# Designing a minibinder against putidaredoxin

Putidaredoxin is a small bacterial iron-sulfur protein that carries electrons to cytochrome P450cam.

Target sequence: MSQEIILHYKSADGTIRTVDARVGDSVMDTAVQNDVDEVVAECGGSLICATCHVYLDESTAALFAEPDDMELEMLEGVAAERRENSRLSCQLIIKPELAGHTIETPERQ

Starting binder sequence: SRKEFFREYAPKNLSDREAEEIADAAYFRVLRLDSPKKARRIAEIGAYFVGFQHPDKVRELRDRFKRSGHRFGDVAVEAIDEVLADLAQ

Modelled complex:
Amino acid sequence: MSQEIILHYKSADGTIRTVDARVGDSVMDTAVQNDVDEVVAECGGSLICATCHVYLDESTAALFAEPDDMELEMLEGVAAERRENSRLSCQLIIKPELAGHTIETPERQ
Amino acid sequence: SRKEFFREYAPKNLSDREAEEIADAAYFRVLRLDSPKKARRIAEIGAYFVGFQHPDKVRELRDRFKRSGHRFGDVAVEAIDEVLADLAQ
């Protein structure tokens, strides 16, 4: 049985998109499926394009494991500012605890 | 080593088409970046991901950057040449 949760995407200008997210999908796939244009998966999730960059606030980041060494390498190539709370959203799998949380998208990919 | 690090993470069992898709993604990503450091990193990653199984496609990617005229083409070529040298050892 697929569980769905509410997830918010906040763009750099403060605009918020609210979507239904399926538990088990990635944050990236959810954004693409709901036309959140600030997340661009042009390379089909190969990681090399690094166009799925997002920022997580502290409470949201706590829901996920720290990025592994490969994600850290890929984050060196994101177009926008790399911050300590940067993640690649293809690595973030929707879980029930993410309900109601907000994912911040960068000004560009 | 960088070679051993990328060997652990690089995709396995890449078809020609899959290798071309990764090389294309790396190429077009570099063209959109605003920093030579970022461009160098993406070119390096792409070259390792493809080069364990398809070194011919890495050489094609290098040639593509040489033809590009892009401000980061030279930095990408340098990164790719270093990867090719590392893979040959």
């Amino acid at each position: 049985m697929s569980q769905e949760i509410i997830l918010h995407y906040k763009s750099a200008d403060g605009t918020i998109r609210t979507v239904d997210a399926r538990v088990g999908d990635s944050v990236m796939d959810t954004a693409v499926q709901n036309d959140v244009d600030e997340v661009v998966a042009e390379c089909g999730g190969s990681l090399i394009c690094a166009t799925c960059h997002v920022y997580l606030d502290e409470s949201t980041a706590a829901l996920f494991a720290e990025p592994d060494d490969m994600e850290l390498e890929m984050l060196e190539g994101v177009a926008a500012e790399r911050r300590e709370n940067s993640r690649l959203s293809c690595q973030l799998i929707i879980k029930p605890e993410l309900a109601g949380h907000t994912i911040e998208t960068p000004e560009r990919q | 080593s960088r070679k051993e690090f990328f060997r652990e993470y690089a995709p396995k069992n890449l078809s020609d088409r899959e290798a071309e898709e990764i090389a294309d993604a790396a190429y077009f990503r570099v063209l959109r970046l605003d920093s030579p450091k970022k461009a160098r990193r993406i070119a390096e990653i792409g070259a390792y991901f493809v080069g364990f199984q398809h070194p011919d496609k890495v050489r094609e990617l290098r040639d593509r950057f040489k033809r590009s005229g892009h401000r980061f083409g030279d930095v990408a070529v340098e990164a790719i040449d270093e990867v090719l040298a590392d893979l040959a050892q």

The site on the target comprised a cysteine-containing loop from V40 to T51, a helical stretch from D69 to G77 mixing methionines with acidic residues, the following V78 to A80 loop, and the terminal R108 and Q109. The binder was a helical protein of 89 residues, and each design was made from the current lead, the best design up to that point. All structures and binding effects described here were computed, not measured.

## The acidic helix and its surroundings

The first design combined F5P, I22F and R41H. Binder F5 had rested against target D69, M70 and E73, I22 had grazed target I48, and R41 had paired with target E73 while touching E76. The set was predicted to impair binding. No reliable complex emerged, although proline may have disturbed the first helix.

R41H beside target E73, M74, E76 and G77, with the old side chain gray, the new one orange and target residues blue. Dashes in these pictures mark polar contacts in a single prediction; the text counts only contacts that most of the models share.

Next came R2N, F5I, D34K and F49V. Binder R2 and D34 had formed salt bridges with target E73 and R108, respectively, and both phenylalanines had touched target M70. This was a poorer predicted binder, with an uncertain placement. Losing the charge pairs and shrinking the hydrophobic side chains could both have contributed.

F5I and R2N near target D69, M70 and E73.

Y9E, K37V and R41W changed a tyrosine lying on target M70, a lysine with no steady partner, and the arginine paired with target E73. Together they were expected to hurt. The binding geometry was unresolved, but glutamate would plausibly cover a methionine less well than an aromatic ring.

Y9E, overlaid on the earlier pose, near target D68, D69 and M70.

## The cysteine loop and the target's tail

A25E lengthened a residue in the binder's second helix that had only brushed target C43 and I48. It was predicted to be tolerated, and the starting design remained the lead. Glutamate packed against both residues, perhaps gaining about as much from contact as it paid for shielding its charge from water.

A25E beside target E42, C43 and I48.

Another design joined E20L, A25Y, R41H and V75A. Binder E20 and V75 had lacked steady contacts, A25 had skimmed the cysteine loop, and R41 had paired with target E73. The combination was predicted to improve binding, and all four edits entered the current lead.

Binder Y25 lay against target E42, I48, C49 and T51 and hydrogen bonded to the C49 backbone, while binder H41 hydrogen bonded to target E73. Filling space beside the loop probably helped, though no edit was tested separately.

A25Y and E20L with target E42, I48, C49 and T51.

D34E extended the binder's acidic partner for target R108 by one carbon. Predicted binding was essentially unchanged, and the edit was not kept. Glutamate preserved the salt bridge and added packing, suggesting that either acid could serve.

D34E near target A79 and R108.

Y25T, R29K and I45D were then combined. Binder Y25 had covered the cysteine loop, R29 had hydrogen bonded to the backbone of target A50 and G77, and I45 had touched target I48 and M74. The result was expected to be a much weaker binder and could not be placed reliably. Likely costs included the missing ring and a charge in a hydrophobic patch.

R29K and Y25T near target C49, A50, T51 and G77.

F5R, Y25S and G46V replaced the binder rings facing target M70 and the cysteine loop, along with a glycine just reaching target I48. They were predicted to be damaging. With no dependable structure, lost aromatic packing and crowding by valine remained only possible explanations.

==

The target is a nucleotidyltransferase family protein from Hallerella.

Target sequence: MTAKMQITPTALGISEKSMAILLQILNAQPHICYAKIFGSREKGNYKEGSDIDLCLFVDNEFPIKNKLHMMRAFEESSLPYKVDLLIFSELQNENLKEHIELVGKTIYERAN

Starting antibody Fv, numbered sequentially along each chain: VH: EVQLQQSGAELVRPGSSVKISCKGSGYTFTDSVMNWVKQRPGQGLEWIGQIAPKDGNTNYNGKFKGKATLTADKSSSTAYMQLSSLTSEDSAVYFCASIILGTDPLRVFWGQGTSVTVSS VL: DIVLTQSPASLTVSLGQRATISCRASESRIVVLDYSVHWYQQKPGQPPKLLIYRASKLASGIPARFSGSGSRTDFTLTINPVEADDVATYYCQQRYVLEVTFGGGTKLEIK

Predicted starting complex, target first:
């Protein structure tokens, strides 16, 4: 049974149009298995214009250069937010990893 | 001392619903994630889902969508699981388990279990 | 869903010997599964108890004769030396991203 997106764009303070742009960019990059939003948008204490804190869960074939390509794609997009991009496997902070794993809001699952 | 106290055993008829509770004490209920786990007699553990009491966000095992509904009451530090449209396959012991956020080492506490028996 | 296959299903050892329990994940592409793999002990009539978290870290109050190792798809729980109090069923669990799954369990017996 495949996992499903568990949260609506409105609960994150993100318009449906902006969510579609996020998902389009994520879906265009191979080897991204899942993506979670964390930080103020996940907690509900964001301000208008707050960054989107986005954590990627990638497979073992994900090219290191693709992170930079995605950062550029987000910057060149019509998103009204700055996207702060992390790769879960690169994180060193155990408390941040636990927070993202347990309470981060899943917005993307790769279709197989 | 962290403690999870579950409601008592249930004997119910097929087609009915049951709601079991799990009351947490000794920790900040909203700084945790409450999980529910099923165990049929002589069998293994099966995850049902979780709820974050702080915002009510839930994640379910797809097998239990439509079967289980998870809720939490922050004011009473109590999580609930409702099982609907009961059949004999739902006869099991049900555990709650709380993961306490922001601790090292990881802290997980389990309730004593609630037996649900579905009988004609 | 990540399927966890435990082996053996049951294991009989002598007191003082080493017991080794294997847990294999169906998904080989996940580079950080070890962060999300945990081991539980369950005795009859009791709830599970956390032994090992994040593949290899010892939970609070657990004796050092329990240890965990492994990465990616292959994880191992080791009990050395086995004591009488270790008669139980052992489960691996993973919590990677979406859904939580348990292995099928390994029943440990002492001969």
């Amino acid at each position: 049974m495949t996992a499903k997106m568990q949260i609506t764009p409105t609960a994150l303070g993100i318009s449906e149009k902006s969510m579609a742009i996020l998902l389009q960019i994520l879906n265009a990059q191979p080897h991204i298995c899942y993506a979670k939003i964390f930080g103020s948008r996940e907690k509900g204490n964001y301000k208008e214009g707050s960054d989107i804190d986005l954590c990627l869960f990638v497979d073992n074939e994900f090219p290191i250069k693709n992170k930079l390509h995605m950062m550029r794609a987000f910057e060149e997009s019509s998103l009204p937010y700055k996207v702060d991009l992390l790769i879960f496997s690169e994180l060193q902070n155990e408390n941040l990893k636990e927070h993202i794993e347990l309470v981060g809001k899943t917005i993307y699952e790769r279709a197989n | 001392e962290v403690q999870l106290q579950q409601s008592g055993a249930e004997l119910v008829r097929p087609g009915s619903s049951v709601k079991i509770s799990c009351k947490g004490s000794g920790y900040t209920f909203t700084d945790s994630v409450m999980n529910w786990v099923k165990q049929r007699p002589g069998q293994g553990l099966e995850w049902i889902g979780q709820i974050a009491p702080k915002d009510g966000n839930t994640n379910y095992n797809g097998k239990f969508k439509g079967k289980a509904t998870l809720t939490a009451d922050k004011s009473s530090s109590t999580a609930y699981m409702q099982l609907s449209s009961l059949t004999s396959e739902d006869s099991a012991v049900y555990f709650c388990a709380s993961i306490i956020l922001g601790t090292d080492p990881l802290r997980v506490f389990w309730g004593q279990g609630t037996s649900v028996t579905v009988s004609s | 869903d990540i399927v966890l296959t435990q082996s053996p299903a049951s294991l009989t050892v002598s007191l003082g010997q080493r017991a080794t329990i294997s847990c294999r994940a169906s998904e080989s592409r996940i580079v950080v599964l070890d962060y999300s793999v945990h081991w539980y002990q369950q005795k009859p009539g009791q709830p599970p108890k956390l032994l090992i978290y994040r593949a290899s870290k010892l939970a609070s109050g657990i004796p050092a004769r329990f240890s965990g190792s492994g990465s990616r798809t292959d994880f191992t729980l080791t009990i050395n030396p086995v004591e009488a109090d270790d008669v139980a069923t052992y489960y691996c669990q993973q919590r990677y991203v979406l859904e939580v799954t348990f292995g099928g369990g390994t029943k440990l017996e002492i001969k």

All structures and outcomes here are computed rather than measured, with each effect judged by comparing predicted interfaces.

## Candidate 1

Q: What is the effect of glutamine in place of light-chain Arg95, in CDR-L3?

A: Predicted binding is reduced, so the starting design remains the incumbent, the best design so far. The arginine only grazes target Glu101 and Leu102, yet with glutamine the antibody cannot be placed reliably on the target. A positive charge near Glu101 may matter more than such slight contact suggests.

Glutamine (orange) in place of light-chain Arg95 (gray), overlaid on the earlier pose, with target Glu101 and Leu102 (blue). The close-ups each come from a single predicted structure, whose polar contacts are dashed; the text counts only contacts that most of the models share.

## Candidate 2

:: Your objective ::
What you give back must be the stretch above, starting at the line with "A25E beside target E42, C43 and I48." and ending at the line with "Binder Y25 lay", copied exactly.

:: Result of this task ::
A25E beside target E42, C43 and I48.

Another design joined E20L, A25Y, R41H and V75A. Binder E20 and V75 had lacked steady contacts, A25 had skimmed the cysteine loop, and R41 had paired with target E73. The combination was predicted to improve binding, and all four edits entered the current lead.

Binder Y25 lay against target E42, I48, C49 and T51 and hydrogen bonded to the C49 backbone, while binder H41 hydrogen bonded to target E73. Filling space beside the loop probably helped, though no edit was tested separately.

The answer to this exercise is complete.